Background: Epilepsy is a serious and common neurological disorder threatening the
health of humans. Despite enormous progress in epileptic research, the anti-epileptic drugs present
many limitations. These limitations prompted the development of more safer and effective AEDs.
Methods: A series of N-substituted (Z)-5-(benzo[d][1,3]dioxol-5-ylmethylene)- 2-thioxothiazolidin-4-
one derivatives and 5-substituted-thioxothiazolidindione derivatives were designed, synthesized and
tested for anticonvulsant activity against maximal electroshock (MES) and subcutaneous pentylenetetrazole
(scPTZ). Neurotoxicity was determined by the rotarod test.

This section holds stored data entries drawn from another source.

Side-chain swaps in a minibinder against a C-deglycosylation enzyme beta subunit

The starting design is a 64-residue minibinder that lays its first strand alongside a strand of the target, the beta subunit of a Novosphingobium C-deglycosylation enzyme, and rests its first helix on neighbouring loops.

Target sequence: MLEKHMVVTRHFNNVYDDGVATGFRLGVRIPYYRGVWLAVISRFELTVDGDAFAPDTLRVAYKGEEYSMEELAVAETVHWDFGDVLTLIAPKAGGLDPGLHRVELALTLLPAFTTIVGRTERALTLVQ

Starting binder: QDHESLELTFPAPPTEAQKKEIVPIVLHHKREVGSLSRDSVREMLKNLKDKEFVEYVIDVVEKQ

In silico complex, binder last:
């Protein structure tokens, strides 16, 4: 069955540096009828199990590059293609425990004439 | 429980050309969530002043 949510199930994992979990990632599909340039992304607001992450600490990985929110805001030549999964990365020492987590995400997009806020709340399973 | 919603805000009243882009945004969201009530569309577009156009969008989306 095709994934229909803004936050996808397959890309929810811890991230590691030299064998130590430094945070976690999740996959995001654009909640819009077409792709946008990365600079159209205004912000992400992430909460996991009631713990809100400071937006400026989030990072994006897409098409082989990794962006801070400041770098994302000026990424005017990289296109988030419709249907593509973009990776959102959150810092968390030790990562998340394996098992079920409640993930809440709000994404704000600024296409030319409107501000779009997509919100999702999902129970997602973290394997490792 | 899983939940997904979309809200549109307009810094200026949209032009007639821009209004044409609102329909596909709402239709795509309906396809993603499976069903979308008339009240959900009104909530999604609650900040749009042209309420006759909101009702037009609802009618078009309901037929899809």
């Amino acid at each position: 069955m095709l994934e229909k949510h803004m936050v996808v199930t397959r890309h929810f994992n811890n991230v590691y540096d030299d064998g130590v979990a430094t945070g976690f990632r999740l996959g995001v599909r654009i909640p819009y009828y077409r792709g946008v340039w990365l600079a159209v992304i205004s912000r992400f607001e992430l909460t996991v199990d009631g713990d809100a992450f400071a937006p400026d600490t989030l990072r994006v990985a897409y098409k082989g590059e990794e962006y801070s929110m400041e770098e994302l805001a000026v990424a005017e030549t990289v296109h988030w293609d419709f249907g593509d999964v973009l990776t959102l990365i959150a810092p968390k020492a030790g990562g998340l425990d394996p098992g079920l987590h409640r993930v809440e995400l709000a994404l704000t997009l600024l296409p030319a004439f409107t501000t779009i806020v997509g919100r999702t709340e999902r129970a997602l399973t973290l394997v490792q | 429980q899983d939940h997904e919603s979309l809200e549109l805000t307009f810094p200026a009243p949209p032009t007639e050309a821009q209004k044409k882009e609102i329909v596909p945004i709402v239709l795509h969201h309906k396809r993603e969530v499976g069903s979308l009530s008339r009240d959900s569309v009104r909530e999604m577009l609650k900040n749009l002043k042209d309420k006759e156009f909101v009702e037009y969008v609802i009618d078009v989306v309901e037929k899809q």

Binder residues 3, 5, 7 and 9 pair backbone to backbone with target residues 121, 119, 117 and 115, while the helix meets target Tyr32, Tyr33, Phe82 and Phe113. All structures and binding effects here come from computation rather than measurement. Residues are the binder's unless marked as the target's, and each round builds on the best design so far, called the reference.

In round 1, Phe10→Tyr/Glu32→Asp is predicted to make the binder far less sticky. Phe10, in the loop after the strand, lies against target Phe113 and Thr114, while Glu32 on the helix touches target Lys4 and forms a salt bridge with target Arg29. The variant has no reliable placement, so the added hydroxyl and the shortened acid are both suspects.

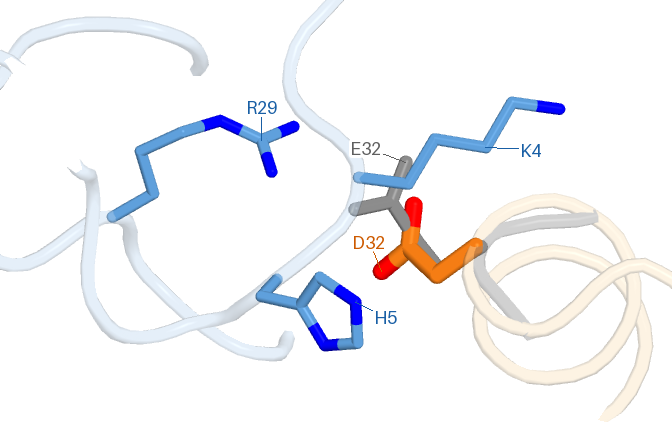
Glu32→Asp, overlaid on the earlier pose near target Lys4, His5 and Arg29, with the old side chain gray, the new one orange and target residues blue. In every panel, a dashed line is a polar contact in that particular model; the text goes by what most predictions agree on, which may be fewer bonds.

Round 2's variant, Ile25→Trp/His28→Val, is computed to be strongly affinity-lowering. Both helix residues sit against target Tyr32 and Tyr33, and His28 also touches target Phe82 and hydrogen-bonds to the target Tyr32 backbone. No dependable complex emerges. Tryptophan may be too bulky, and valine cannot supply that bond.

Results: Among them, the most potent 4e displayed high protection against MES-induced seizures
with an ED50 value of 9.7 mg/kg and TD50 value of 263.3 mg/kg, which provided 4e with a high protective
index (TD50/ED50) of 27.1 comparable to reference antiepileptic drugs. 4e clearly inhibits the
NaV1.1 channel in vitro. The molecular docking study was conducted to exploit the results.
Conclusion: Stiripentol is a good lead compound for further structural modification. Compound 4e
was synthesized, which displayed remarkable anticonvulsant activities, and the NaV1.1 channel inhibition
was involved in the mechanism of action of 4e.